1804: Die ersten überlieferten Fernschachpartien
Fernschachpartien sollen es der Legende zufolge schon zwischen dem oströmischen Kaiser Nikephorus I. und dem Kalifen Harun-al-Raschid gegeben haben. Da die beiden Regenten mit ihren Völkern aber häufig im Krieg gegeneinander lagen, ist diese Überlieferung eher nicht so glaubhaft. Da klingt es schon weitaus plausibler, dass Voltaire und Friedrich der Große über die Entfernung miteinander Schach gespielt haben sollen. Die Züge zwischen Paris und Potsdam wurden mit Hilfe von Kurieren übermittelt. Auch Katherina die Große soll eine der Fernschachpartnerinnen Voltaires gewesen sein.
Die Möglichkeit, die Züge auf dem 8x8 Felder großen Schachbrett eindeutig zu benennen ist eine der Voraussetzungen für die Durchführung eines Fernwettkampfes. Der Partner kann nach Erhalt der Zuginformation den Zug an seinem Ort auf seinem Brett eindeutig reproduzieren, später seine Antwort notieren und absenden. Die andere Voraussetzung ist, dass Schach keine sofortige Reaktion erfordert. Es spielt für den Fortgang der Partie keine Rolle, wie schnell man auf den letzten Zug des Gegners antwortet, einzig die Qualität des Zuges und die Tiefe des dahinter liegenden Gedankens spielen eine Rolle - jedenfalls solange keine Bedenkzeit festgelegt ist.

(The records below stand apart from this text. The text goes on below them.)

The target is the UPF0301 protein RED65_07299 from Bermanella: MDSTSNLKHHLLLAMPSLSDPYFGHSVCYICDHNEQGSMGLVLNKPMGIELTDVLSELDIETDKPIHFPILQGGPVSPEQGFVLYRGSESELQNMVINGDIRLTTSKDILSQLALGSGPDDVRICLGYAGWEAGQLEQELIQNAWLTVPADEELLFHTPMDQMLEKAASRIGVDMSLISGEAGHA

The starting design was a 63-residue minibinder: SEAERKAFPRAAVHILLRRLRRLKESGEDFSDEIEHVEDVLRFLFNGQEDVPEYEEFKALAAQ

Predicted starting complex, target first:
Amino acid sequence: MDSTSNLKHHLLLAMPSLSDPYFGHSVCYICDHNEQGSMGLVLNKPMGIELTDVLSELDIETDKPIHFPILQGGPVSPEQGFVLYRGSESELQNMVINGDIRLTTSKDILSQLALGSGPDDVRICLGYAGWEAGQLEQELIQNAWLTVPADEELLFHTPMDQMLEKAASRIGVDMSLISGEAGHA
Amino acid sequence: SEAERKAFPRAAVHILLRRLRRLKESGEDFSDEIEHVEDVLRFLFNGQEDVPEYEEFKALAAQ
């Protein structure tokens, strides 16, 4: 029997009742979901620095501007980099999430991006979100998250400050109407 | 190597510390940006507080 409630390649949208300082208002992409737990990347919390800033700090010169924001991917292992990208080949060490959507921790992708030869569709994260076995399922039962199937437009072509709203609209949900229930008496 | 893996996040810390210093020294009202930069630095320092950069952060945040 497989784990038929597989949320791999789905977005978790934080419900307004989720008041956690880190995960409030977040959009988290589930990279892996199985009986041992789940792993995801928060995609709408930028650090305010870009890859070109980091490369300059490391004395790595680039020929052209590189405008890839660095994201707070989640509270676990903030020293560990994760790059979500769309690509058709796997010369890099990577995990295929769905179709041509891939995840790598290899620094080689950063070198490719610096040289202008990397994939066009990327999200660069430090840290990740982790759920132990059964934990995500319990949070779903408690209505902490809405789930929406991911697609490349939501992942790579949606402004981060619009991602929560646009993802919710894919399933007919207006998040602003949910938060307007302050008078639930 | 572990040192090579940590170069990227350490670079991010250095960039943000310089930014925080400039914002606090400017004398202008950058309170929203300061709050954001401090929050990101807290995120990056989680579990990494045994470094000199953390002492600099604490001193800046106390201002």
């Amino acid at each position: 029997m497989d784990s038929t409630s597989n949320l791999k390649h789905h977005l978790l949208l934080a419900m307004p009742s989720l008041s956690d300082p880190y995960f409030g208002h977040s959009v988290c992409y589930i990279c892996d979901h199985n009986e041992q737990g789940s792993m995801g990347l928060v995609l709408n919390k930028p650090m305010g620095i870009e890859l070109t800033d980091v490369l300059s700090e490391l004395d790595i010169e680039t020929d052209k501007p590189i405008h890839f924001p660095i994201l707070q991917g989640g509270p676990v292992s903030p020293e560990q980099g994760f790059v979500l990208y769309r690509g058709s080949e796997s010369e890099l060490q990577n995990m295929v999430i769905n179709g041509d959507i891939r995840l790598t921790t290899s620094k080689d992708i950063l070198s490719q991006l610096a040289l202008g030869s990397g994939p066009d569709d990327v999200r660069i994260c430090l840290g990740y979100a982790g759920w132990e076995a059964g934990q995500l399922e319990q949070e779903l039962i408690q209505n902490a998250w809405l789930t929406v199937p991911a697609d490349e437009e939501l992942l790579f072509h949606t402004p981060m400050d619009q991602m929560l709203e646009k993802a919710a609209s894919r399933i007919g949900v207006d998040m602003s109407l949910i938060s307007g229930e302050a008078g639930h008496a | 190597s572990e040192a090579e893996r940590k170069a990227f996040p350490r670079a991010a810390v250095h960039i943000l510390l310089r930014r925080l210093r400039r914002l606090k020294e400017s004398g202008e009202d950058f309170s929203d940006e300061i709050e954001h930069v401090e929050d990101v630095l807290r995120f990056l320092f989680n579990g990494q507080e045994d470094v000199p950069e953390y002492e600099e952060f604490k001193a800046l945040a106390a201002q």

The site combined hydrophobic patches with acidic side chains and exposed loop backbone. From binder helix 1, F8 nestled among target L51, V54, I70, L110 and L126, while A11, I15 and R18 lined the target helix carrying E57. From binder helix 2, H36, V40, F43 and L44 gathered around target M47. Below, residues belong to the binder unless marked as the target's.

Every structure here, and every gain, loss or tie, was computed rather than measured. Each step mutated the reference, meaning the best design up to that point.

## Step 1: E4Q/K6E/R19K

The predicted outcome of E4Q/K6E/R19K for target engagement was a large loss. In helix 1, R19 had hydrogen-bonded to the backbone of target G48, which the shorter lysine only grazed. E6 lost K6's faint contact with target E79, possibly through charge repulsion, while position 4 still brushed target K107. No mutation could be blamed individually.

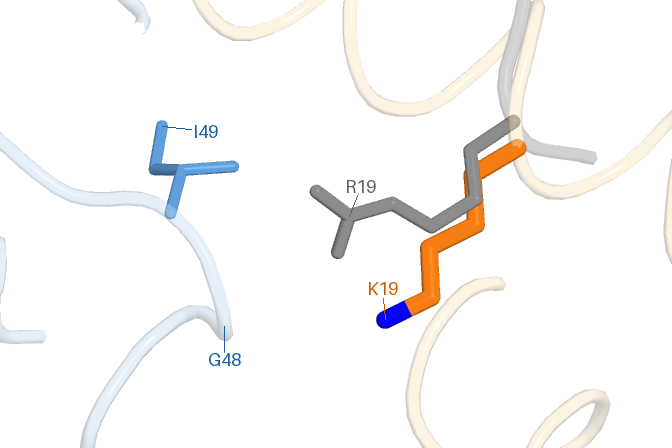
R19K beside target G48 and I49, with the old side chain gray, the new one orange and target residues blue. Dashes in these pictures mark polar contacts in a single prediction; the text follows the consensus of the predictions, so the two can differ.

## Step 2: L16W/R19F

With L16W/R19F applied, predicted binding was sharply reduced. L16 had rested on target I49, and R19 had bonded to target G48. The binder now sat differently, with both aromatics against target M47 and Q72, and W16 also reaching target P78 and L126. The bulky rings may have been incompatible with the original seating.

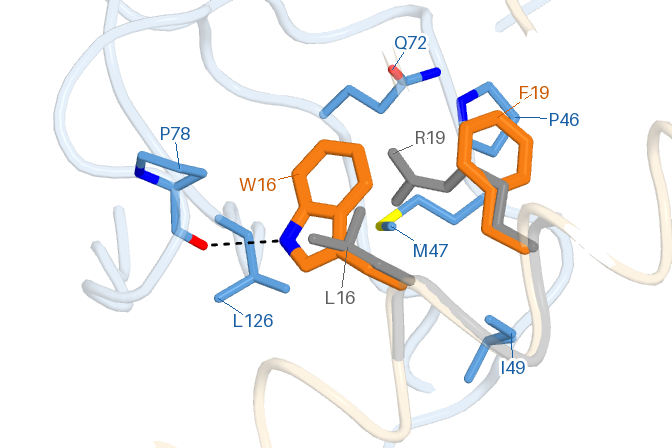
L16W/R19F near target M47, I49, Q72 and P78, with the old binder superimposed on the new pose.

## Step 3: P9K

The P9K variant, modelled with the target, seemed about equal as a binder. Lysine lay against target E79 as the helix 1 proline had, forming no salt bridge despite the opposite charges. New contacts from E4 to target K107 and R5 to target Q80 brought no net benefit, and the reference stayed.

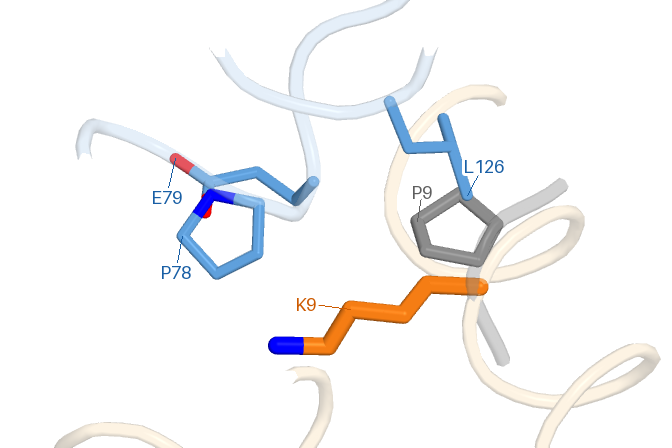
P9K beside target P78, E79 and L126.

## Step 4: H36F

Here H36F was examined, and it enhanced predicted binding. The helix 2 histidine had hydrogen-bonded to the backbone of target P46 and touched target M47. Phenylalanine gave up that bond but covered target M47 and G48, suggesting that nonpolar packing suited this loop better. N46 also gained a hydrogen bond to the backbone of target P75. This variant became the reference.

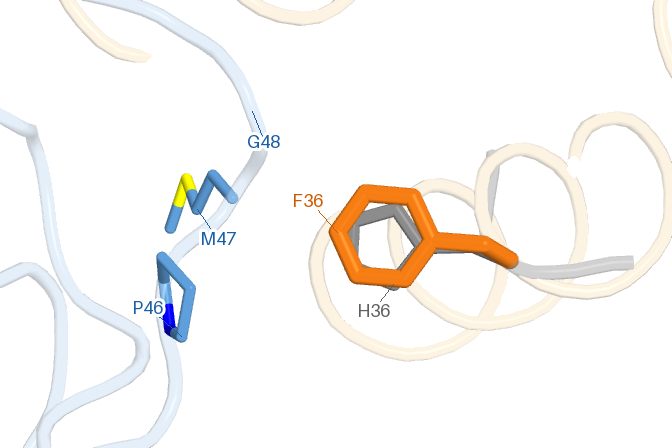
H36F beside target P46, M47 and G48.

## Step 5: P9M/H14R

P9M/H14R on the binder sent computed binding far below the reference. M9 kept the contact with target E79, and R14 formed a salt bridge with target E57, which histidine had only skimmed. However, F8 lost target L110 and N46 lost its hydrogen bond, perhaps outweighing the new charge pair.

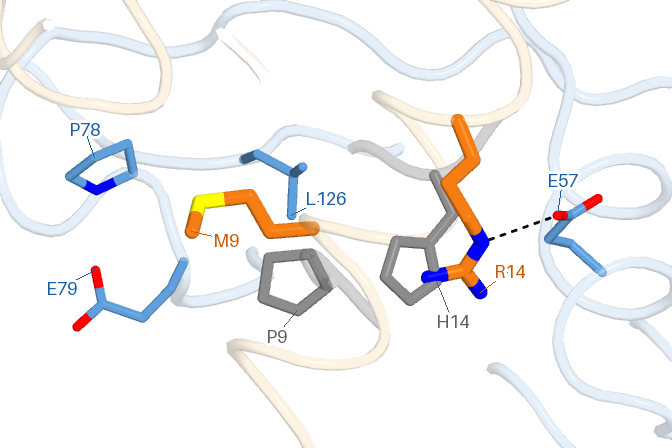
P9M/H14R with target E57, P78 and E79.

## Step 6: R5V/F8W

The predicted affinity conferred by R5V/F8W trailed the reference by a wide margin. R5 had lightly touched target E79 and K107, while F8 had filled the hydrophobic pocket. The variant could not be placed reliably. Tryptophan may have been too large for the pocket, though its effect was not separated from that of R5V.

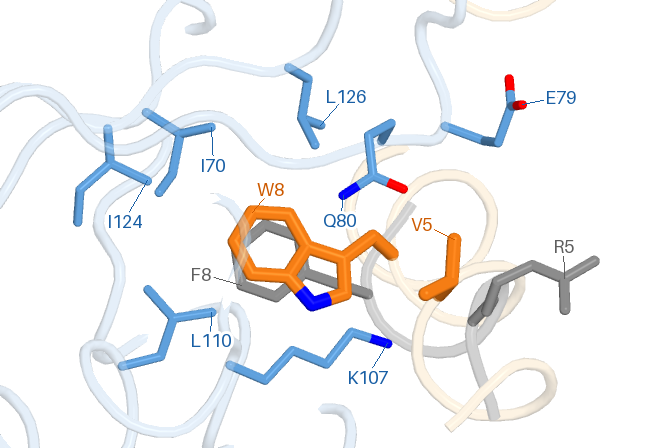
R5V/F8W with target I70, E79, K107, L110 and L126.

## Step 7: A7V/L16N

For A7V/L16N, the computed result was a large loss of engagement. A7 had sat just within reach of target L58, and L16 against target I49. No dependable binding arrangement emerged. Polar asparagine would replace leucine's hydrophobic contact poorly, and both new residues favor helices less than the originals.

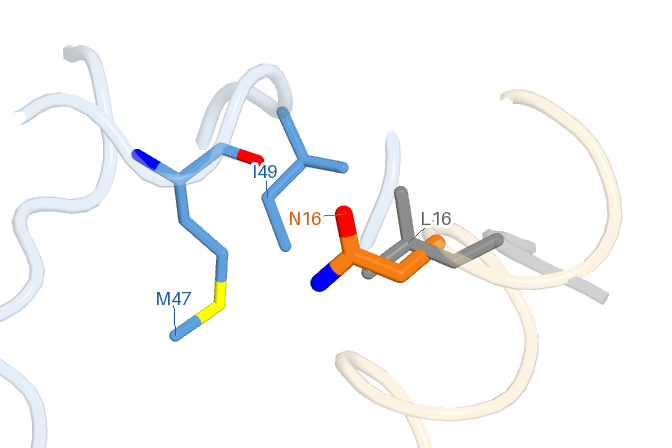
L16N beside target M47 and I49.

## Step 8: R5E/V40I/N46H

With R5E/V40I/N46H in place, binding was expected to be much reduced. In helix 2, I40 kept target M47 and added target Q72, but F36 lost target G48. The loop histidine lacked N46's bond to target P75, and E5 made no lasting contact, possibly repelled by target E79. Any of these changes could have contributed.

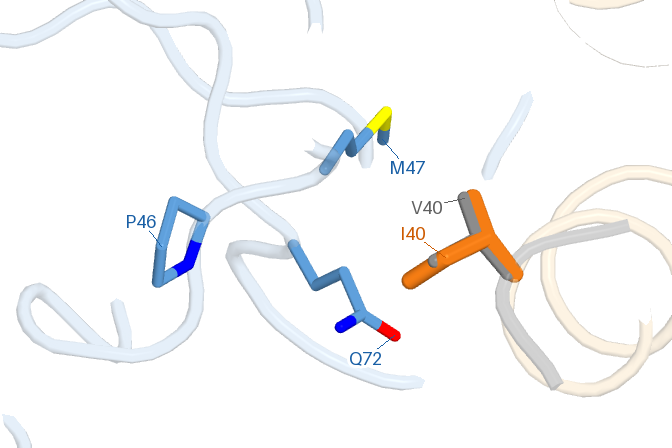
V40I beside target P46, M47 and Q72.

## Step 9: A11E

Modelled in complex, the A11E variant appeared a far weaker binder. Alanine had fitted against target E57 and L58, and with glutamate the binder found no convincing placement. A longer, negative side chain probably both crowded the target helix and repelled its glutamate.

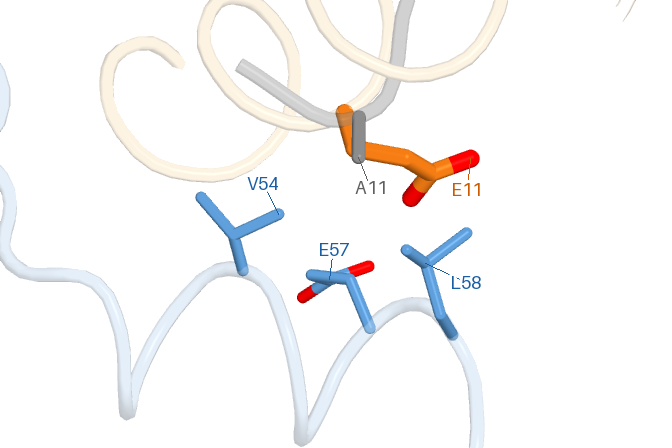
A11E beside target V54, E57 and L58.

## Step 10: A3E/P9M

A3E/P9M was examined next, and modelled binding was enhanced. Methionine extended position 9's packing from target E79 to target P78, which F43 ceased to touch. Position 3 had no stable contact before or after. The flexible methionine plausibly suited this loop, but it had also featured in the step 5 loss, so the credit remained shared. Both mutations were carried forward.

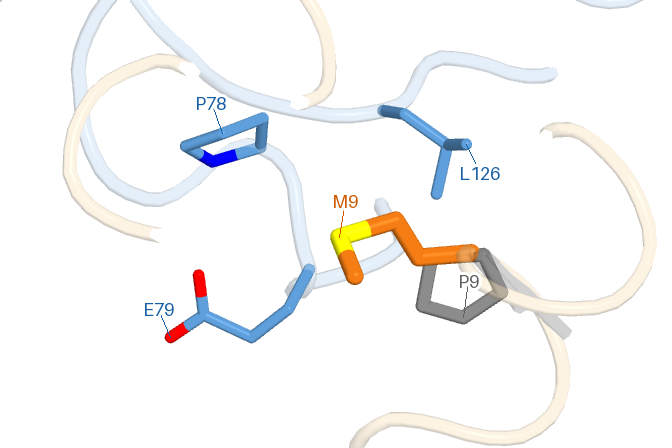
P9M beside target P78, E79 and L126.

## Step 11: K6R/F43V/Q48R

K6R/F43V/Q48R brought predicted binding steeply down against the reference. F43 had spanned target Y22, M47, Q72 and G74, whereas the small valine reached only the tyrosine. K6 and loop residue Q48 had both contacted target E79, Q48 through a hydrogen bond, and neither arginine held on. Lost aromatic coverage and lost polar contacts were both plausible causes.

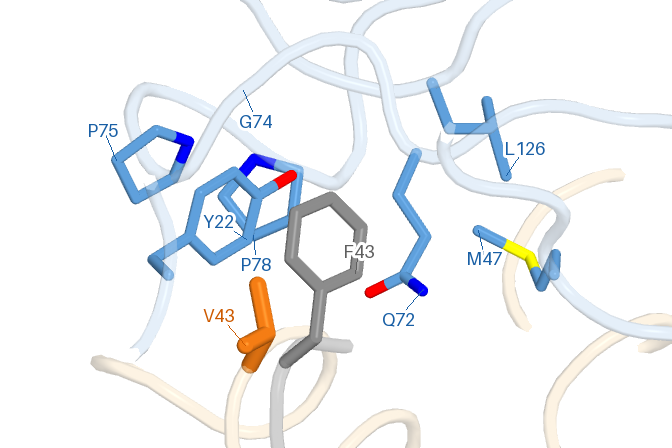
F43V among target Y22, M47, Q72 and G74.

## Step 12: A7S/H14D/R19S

Und dann hat das Fernschach gegenüber dem Nahschach noch einen anderen bedeutenden Vorteil: Man kann auch gut mehrere Partien gleichzeitig spielen.
Die erste Fernschachpartien der Geschichte, deren Notation bekannt sind, sind die Partien von Friedrich Wilhelm von Mauvillon, einem preußischen Offizier. Er spielte diese Partien im Jahr 1804, als er selber in Den Haag stationiert war, gegen einen Schachfreund, der sich in Breda befand. Später hat von Mauvillon drei dieser Partien in seinem Buch "Anweisung zur Erlernung des Schachspiels" (Essen, 1827) veröffentlicht. So wurden sie der Nachwelt überliefert.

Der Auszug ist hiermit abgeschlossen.